Absorption spectra of selected VOCs at 600 Torr measured with and without the re-injection mirror. (a) 104 ppb benzene, (b) 992 ppb toluene, (c) 955 ppb p-xylene, and (d) 88.7 ppb trichloroethylene. PNNL library spectra are shown in blue for reference. Each spectrum is vertically offset by 2.0 × 10⁻⁶ cm⁻¹ to improve visibility. (d) is measured with an alternative mirror pair the covers 875–1060 cm⁻¹. Note that the p-xylene mixture is contaminated with an unknown compound absorbing at 1170 cm⁻¹.

CONCLUSION

We have described a method of increasing power transmission and signal-to-noise ratio in OA-CRDS by a factor of 22.5 by repeatedly re-injecting the light reflected from the front cavity mirror. Ray tracing simulations of the re-injected cavity are in good agreement with experimental results and, in the future, can be used to further optimize the re-injection efficiency by adjusting mirror parameters, including the introduction of astigmatism that will result in >100 re-injections.³⁸ The experimental OA-CRDS system achieved a loss measurement precision of 2 × 10⁻¹⁰ cm⁻¹/$\sqrt{\mathrm{Hz};}$ with re-injection, which was shown to improve the instrument's resolving power of weak absorbers. When used to measure ultra-trace concentrations or complicated mixtures, the increased resolving power will lead to improved sensitivity and specificity.

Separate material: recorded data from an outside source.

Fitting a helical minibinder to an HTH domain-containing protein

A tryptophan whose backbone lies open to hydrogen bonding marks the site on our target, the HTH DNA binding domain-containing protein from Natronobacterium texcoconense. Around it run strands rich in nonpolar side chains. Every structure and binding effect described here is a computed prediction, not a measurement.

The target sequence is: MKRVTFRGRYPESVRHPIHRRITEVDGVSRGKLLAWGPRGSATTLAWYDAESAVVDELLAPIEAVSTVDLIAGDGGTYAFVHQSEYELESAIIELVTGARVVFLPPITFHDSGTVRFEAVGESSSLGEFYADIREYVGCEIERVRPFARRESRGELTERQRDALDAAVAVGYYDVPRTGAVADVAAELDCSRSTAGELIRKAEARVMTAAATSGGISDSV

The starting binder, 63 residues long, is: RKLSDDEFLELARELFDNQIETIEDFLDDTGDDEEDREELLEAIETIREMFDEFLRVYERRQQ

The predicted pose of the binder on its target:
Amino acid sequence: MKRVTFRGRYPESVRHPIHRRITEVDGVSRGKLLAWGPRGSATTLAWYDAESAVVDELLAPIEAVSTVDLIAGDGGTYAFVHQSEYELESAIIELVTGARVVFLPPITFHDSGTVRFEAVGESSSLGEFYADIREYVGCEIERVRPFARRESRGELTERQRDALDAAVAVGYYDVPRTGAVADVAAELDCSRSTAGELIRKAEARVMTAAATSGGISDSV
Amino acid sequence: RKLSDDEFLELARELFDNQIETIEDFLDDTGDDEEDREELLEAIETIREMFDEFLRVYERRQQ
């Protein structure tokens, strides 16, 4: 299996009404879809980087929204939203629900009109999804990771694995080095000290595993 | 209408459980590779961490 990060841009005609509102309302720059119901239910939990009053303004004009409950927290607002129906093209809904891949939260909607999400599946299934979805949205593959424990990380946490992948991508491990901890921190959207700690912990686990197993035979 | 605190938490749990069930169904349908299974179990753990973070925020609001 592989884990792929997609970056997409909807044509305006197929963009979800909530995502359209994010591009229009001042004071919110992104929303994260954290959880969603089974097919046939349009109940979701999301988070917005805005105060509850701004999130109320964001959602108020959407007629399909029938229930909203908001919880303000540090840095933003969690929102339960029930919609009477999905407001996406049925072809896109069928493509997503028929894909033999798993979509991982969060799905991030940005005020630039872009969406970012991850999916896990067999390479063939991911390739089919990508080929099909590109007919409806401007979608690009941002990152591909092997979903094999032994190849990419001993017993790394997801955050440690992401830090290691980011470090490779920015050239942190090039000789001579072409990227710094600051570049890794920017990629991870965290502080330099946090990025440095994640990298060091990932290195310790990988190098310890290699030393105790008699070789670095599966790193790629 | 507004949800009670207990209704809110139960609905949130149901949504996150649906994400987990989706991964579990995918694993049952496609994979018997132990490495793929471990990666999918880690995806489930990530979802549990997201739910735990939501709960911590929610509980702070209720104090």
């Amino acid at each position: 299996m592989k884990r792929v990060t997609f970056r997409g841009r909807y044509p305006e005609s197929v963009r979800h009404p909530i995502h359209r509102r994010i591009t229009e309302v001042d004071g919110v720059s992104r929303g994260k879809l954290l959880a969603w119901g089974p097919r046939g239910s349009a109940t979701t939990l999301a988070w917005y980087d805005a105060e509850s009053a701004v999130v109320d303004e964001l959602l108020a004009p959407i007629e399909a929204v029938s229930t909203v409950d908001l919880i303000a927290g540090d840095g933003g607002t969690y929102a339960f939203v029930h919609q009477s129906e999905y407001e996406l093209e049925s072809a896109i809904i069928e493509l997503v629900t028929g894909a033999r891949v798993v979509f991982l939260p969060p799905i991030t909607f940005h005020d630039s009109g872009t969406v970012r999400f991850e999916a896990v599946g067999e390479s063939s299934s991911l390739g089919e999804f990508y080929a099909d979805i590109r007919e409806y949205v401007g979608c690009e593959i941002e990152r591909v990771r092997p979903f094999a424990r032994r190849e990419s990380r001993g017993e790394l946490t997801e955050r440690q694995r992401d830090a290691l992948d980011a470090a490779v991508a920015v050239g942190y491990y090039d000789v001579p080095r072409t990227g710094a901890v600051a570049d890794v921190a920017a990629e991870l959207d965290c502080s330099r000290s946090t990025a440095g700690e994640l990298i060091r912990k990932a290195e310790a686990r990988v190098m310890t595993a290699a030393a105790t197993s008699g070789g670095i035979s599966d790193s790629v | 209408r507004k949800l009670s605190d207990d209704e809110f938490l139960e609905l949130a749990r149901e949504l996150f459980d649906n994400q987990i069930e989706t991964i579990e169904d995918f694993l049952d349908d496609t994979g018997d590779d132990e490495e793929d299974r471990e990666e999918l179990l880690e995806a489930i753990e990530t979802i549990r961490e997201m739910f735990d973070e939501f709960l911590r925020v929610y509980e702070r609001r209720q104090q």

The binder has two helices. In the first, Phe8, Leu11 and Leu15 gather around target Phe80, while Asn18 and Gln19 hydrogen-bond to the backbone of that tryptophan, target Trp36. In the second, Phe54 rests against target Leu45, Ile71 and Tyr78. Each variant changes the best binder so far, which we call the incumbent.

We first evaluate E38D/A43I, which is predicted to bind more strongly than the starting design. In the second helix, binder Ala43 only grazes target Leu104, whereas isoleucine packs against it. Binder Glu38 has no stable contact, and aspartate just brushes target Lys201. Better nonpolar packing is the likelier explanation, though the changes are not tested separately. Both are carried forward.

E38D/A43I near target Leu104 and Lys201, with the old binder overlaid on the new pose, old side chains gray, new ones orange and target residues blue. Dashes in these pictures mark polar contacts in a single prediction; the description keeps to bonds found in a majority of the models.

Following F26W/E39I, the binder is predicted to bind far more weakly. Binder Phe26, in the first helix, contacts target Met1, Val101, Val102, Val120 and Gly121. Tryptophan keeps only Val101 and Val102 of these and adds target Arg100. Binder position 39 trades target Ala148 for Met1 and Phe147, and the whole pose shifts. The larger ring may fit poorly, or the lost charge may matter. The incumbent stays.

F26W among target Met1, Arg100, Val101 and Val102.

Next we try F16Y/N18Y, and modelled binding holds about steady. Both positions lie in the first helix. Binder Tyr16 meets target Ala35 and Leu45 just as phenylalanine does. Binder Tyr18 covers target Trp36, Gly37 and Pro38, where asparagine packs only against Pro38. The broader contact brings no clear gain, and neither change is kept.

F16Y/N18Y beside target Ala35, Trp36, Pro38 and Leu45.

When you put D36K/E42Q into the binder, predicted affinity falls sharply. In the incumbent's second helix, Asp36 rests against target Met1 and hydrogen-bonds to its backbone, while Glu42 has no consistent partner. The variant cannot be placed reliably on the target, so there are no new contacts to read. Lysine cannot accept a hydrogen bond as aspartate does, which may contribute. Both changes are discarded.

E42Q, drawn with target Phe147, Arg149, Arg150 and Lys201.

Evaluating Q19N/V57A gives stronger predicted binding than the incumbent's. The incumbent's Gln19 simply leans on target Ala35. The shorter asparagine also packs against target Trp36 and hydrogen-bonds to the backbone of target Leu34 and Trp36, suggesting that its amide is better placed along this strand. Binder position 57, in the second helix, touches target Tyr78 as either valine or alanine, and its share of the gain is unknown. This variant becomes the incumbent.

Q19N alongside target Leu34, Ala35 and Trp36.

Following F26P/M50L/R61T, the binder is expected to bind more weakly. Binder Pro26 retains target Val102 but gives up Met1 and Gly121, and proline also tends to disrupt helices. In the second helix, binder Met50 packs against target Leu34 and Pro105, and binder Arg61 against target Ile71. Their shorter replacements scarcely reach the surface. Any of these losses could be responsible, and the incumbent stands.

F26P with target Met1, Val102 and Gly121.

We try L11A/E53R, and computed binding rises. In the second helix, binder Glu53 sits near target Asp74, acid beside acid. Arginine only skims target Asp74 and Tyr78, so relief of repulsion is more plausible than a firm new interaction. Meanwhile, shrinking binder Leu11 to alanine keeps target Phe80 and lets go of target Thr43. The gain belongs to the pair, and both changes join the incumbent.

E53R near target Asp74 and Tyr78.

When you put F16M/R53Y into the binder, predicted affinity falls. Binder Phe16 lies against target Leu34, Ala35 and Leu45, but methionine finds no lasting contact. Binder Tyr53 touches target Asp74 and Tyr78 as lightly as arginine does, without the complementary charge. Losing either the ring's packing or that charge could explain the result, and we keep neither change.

Additionally, the increase in transmitted power permits the use of non-cryogenic detectors (e.g., thermo-electrically cooled), greatly increasing the ease of use and portability of trace gas analyzers for applications such as indoor air quality monitoring, breath analysis, and chemical weapons detection. In other wavelength regions, the re-injection method will allow the use of lower power, less costly lasers or higher reflectivity mirrors that provide much longer optical path lengths while maintaining the same signal amplitude. Finally, the simpler, more robust nature of OA-CRDS or OA-ICOS paired with re-injection will allow the construction of trace gas analyzers that match or exceed the sensitivity of far more complicated and expensive cavity enhanced methods.